Just after midnight on 3 December, Hoa sent his 1st Battalion, 141st Regiment into action against another night defensive position 3 km south of the 24 November attack. The defending force consisted of Company D, 1/18th Infantry, and a mechanized platoon from Company C, 2/2nd Infantry. This time the PAVN succeeding in penetrating the perimeter before again being forced back by defensive fire, air and artillery strikes. PAVN losses were 27 killed, while U.S. losses were 7 killed.

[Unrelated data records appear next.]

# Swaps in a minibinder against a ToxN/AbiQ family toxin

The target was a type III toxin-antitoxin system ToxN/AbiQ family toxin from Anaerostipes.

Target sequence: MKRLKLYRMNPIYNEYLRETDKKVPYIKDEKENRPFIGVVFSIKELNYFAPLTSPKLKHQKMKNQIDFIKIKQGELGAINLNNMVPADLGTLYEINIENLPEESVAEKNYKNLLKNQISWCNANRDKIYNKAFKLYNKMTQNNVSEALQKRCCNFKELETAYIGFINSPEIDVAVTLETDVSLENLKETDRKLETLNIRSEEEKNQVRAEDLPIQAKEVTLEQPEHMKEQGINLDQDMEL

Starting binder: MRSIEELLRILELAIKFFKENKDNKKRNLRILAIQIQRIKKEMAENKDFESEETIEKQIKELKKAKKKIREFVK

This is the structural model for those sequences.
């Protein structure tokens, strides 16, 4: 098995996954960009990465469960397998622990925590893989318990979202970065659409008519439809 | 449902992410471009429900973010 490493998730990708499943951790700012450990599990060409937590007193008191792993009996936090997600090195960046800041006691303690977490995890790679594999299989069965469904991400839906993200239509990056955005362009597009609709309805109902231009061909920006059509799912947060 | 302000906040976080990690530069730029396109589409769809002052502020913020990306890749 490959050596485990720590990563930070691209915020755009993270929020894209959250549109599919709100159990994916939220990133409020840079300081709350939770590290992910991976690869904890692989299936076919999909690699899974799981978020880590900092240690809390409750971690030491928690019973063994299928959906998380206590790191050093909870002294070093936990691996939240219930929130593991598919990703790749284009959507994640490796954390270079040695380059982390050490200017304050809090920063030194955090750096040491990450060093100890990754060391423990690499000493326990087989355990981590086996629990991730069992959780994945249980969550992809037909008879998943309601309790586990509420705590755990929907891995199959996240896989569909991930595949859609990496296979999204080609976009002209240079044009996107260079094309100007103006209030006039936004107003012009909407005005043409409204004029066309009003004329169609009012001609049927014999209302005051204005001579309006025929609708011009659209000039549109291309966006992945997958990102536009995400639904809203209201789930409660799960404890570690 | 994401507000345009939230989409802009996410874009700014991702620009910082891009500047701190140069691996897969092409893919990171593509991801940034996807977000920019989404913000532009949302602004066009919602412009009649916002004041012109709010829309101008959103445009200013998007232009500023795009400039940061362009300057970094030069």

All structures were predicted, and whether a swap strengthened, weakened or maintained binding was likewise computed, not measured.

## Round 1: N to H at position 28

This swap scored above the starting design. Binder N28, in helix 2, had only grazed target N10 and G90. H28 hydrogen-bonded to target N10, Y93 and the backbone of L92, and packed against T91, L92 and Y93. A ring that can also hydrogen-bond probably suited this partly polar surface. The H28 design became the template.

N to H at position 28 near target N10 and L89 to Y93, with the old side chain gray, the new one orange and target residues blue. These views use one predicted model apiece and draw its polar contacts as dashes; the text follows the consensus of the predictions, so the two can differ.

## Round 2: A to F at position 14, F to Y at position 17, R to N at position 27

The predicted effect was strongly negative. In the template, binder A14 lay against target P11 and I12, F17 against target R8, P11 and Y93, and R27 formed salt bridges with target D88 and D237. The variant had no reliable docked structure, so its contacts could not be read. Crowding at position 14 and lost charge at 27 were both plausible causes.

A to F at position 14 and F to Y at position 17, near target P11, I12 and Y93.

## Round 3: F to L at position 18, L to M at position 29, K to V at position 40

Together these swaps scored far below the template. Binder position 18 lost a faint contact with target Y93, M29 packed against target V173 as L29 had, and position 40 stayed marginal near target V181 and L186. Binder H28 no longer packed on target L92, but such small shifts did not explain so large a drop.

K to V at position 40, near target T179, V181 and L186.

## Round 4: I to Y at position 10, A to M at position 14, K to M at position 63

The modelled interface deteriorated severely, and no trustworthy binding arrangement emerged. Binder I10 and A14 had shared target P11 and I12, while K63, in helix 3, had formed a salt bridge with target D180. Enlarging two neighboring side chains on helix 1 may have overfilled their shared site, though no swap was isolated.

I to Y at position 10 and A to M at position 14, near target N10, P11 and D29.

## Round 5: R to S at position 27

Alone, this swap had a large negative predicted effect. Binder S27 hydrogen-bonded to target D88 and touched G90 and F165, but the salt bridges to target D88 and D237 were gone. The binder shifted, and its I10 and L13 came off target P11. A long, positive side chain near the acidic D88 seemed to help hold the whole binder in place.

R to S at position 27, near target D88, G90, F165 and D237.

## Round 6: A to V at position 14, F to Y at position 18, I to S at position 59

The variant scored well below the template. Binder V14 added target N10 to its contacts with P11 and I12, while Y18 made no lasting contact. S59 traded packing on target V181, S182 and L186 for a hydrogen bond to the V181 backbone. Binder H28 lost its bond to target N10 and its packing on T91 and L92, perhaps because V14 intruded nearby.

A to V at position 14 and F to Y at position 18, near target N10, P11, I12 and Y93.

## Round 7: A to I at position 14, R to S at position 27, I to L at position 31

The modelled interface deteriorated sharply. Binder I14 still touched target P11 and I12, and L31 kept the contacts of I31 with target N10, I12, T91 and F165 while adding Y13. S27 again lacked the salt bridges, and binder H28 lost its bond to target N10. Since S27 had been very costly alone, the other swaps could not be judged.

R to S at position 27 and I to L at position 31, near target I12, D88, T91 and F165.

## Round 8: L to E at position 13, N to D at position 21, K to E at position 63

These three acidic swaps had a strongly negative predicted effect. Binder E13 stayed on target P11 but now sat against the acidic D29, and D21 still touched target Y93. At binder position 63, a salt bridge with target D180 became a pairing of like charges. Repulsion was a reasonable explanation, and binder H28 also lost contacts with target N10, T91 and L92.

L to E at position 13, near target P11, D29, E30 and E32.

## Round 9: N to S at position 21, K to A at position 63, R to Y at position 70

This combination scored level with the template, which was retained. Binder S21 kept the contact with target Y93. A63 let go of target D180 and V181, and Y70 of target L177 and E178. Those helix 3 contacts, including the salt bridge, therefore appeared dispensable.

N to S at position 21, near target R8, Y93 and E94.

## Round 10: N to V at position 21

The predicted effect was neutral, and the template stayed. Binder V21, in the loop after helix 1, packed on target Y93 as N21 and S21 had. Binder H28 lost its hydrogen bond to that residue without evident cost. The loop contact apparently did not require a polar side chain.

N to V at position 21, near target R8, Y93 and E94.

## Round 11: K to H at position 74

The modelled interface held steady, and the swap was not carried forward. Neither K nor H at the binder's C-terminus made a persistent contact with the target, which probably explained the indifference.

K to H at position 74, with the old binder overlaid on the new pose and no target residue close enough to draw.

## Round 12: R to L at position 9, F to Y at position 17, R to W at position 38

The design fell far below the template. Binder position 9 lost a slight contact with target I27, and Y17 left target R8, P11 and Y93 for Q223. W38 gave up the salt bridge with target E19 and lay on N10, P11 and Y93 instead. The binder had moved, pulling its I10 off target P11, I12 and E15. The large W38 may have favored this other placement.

On 10 December Colonel Hoa targeted Caisson VI 6 km south of An Lộc. Defending the base was Company A, 1/18th Infantry and Troop A, 1st Squadron, 4th Cavalry with 3 M48A3 tanks and 4 M113s dug into fighting positions around the perimeter. The base also housed Battery A, 6th Battalion, 15th Artillery, equipped with 105-mm howitzers and Battery C, 8th Battalion, 6th Artillery Regiment, equipped with 155-mm howitzers. At 02:00 a barrage of 75-mm recoilless rifles and 82-mm and 120-mm mortars hit the firebase. When this barrage ended VC from the 165th Regiment attacked the north, west and east of the perimeter. Sapper teams penetrated the northern perimeter and VC troops raced for the gap which was soon covered by Canister shot from the M48s. Intensive artillery fire soon forced the PAVN to withdraw and by 03:30 the battle was over. At dawn U.S. soldiers policed the perimeter finding 143 dead, U.S. losses were 1 killed.

==Aftermath==
The operation concluded on 10 December 1967. The U.S. forces had successfully reopened Highway 13 and claimed to have inflicted serious losses on several PAVN/VC Battalions blunting their offensive plans.